Douze années à la tête de la commune
Élue maire en 2014 après avoir été adjointe lors du mandat précédent, Carole Bergeri revient sur une expérience exigeante, marquée par des contraintes budgétaires fortes et des responsabilités accrues. « Être maire, ce n’est pas être adjoint. C’est un échelon au-dessus, avec davantage de responsabilités. » Le premier mandat a notamment été consacré à des travaux urgents et à l’entretien du patrimoine communal, dans un contexte financier contraint. « Le budget d’investissement d’une petite commune comme Saint-Marcel-de-Careiret n’est pas celui d’une grande ville. Il a fallu composer, prioriser, avancer pas à pas. »
Le second mandat a permis de voir aboutir plusieurs projets de long terme, fruit d’un travail préparatoire souvent invisible pour les habitants. « Entre le moment où l’on décide d’un projet et celui où il se réalise, il peut se passer beaucoup de temps.
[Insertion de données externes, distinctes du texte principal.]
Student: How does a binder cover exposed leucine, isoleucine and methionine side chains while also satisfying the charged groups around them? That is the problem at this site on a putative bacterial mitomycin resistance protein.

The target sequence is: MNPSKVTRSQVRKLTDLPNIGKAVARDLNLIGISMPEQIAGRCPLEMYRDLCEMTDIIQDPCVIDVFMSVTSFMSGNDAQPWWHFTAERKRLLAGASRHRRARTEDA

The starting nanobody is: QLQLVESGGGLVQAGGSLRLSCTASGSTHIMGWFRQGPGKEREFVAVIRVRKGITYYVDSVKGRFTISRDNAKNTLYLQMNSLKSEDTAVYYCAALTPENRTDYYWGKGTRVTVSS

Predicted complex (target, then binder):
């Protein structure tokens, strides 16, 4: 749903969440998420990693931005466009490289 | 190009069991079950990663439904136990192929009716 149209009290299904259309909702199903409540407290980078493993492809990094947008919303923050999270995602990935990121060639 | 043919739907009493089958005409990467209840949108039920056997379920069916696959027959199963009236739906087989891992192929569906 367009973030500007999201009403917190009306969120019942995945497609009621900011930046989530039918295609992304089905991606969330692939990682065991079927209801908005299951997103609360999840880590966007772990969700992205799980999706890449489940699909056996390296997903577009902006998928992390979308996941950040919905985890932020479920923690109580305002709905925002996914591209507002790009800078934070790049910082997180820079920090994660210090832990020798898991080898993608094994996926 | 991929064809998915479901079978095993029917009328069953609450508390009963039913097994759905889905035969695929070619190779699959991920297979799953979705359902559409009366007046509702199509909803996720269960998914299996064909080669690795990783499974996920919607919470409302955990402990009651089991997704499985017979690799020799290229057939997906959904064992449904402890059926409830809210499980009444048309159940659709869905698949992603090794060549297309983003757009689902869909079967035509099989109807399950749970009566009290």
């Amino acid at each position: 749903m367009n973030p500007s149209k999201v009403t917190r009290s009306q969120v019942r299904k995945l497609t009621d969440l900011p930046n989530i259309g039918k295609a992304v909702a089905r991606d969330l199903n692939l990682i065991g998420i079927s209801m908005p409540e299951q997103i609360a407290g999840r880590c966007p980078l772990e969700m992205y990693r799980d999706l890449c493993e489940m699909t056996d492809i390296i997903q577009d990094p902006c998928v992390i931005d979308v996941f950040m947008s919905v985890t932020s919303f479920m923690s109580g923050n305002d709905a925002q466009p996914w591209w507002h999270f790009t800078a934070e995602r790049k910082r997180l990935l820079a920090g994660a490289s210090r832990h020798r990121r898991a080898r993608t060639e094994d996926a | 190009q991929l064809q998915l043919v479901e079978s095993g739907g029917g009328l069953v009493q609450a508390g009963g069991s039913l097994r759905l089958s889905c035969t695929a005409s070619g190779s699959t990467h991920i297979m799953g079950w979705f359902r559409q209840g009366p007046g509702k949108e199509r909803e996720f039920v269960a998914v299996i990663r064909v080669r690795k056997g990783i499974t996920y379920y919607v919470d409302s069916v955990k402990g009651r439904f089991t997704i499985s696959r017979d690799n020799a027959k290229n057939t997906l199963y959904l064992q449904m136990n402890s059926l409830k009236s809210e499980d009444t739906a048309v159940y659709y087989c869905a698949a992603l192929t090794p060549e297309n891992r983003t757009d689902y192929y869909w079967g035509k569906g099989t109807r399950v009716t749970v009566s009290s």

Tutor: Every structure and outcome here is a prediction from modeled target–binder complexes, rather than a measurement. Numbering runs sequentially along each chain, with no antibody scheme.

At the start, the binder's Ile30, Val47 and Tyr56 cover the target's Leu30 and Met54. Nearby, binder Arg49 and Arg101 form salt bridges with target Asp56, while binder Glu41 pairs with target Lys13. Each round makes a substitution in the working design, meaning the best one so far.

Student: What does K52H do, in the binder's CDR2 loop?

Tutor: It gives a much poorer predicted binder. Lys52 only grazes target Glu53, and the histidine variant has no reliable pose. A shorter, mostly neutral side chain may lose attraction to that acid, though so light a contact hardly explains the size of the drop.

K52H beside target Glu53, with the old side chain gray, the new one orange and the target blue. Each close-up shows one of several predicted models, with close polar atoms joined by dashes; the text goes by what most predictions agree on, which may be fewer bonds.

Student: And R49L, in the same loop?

Il faut lever des freins, trouver des financements, frapper à plusieurs portes. »
Un mandat chahuté par les crises
Ce second mandat restera aussi marqué par une succession de crises inédites. « Personne n’avait prévu la pandémie de Covid, la crise énergétique, la guerre en Ukraine ou la crise économique. » Des événements qui ont lourdement pesé sur le fonctionnement municipal et sur la dynamique de l’équipe élue en 2020, installée tardivement en raison du report du second tour des municipales.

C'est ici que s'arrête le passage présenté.